As for the ditch cleaning job, without seeing it, I'd tackle the trees first. Might try it with the bucket and a new set of teeth first. Could knock it all down with the 6, then rake it out with the hoe, but keep everything going one direction when you knock it down. Then I'd prolly use the 6 to clean the ditch and the hoe to load out the piles that the dozer pushes up.
 

Jim Dandy

Well-Known Member
Joined
Oct 19, 2009
Messages
172
Location
VA
I have a Hitachi 160 with a 3 foot bucket and in my area with hard clay and some rock the 160 doesn't rip right through when digging a ditch and I imagine it would be much slower with a 4 foot bucket. I have thought about a 4 foot bucket for loading trucks but the truck better be pretty close in. my machine would be pretty tipsy with a 4' bucket full of dirt stretched out.
 

EZ TRBO

Senior Member
Joined
Jul 21, 2007
Messages
862
Location
USA
Occupation
Aggregate Utility, Maintence Welder
Grew up on a cat 312 and all we ever ran was the 4' bucket, just a general duty dirty bucket...which got used in rock, dirt, mud, etc. Wore one out in about 3k hours, but had alot of rip rap laid with it, as well as some demolition work. We have a narrower rock bucket that came off an old Bantam which worked great for pipe work etc. That narrow bucket was nice but always just used the 4 footer for 95% of all digging.
Good luck.
Trbo
 

dayexco

Senior Member
Joined
May 21, 2005
Messages
1,224
Location
south dakota
i'd use a frost hook, and pick/stack them in the truck by hand...wtf dif does it make what width of the bucket?
 

dozerduded6r

Member
Joined
Nov 4, 2010
Messages
14
Location
monroeville ohio
I like the idea of a mechanical thumb. Never heard of a frost hook. As far as bucket width, I was just trying to keep the weight off the end of the stick.The thumb will add about 1000lbs I think. All of these trees are junk. The few bigger ones are firewood. The rest will be put on brushpiles to be burnt.
 

S.R.E.

Well-Known Member
Joined
Nov 12, 2010
Messages
61
Location
Bellingham, WA
Occupation
Heavy Equipment Operator/Business Owner
I like the idea of a mechanical thumb. Never heard of a frost hook. As far as bucket width, I was just trying to keep the weight off the end of the stick.The thumb will add about 1000lbs I think. All of these trees are junk. The few bigger ones are firewood. The rest will be put on brushpiles to be burnt.
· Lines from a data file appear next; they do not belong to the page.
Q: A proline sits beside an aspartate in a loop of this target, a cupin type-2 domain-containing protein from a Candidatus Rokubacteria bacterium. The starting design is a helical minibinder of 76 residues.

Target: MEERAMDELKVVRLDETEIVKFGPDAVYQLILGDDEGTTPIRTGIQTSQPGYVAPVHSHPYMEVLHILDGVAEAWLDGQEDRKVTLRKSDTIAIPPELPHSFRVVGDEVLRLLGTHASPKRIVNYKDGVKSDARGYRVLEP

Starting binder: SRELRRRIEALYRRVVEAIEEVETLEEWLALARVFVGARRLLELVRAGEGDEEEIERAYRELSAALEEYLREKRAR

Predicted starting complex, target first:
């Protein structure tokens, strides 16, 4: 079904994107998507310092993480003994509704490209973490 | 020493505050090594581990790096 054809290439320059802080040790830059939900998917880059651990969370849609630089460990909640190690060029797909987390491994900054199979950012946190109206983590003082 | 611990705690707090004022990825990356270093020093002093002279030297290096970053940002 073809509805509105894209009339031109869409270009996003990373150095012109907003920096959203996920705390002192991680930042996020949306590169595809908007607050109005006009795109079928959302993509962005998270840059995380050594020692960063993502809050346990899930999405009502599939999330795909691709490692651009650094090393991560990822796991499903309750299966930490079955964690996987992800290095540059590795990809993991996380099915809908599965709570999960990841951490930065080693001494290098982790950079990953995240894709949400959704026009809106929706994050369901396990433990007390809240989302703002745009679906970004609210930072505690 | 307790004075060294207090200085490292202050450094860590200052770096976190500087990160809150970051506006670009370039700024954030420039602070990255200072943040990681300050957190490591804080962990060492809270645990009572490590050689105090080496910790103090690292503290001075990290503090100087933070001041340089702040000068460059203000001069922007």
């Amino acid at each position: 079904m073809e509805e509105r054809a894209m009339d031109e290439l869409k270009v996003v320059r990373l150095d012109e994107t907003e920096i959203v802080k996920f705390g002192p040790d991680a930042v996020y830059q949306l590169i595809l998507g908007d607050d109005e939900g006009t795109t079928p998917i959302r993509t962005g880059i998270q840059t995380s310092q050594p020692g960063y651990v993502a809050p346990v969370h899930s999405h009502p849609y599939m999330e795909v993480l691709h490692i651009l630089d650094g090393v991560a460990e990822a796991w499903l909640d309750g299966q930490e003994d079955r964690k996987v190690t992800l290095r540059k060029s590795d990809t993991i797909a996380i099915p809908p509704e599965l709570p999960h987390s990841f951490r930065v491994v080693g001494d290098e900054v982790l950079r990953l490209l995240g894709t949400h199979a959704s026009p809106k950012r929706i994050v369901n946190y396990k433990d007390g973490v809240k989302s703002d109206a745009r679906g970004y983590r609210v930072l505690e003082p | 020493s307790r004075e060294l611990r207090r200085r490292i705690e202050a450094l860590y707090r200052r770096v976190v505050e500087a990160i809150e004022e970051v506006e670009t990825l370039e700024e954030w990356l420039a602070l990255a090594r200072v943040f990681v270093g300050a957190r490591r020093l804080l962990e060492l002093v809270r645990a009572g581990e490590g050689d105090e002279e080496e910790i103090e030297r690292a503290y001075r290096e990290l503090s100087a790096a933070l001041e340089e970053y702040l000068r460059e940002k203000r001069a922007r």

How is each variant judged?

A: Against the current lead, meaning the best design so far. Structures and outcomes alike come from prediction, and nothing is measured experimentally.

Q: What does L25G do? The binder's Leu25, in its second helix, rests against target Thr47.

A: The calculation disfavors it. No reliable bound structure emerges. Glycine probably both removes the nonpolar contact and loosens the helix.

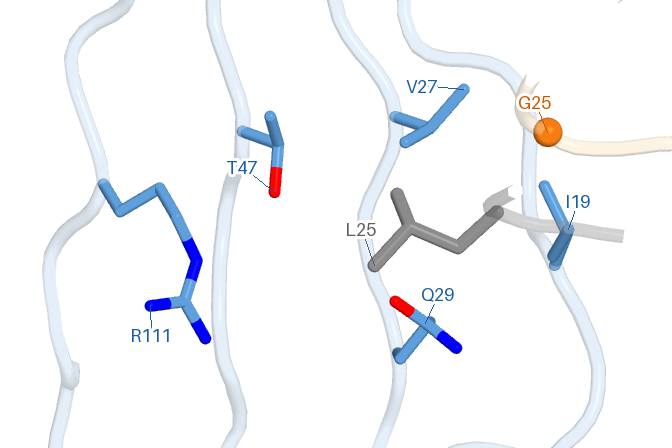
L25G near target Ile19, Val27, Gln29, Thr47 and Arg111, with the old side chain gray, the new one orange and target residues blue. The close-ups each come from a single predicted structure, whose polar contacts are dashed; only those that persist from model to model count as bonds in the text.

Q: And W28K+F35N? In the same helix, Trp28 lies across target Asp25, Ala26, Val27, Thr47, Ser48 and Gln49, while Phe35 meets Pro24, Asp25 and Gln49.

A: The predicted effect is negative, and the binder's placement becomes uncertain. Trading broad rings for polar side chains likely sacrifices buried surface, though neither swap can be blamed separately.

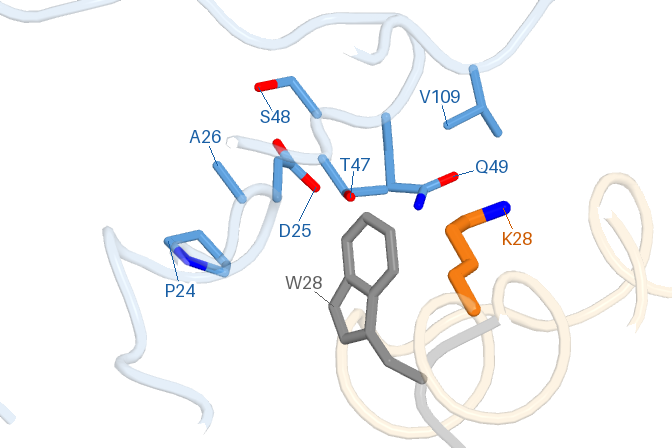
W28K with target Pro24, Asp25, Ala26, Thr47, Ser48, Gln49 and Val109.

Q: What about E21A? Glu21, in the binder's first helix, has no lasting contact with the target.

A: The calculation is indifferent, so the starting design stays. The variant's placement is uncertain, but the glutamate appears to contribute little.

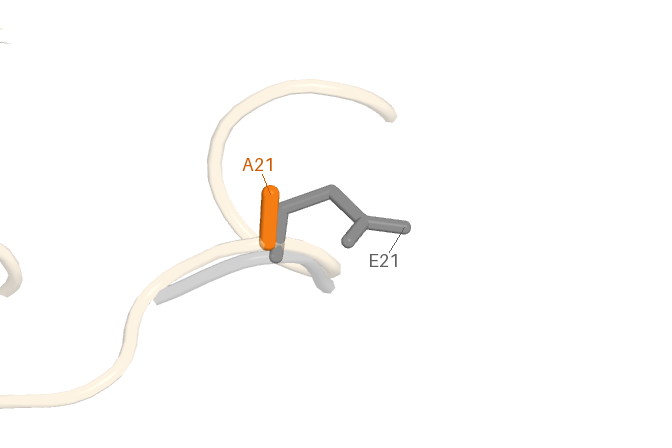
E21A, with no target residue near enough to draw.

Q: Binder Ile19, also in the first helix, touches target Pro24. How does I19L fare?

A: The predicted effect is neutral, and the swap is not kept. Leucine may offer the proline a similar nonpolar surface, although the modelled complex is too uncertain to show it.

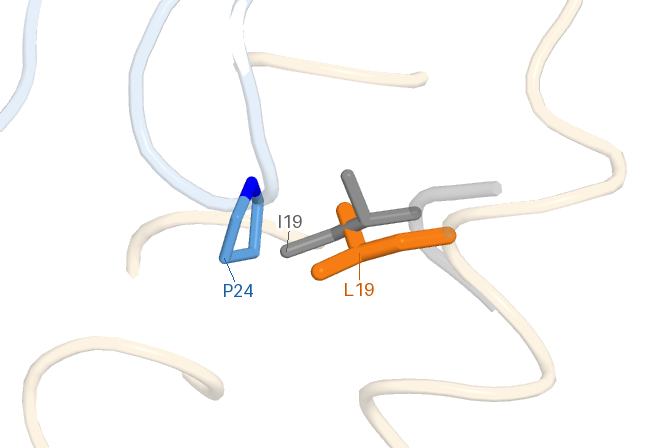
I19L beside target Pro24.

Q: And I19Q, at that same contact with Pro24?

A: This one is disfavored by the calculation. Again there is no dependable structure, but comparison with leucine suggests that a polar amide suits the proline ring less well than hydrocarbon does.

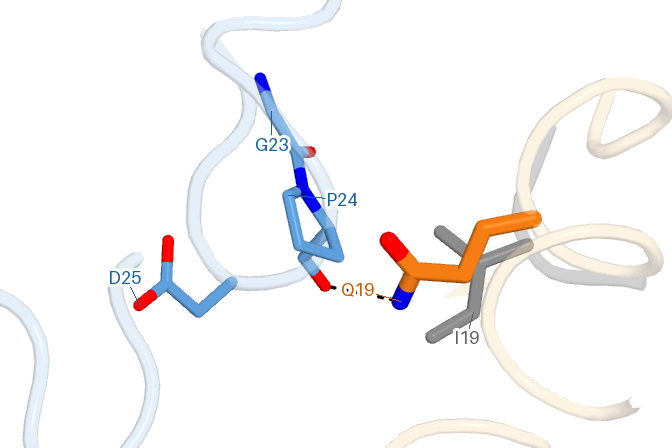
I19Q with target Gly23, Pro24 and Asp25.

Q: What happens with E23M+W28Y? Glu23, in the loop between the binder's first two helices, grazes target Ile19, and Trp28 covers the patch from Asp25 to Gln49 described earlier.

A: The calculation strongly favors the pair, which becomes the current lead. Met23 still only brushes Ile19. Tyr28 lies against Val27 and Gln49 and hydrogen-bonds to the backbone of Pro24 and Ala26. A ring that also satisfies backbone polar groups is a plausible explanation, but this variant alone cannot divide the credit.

IMO mechanical thumbs suck. If your going to do much clearing you might be best to get a progressive link hydraulic thumb. They also make stump splitters with "teeth" on the back that work great for removing and splitting stumps. They also make extra counterweights that bolt on to the existing counterweight at the bottom to counter the extra weight on the stick.
 

buckfever

Senior Member
Joined
Aug 12, 2010
Messages
813
Location
southwest pa
we have 4' buckets on both our 160 hitachie and our 135 JD. The diference is the way they build the bucket. The 160 is deeper and allows you to move more material. Depending on the material a 4'er should be ok but it's always good to have a 2'er as back-up incase things get tough. Do you have a quick-copler? If you do you are more likely to use the right atachment at the right time. Which will make you much faster.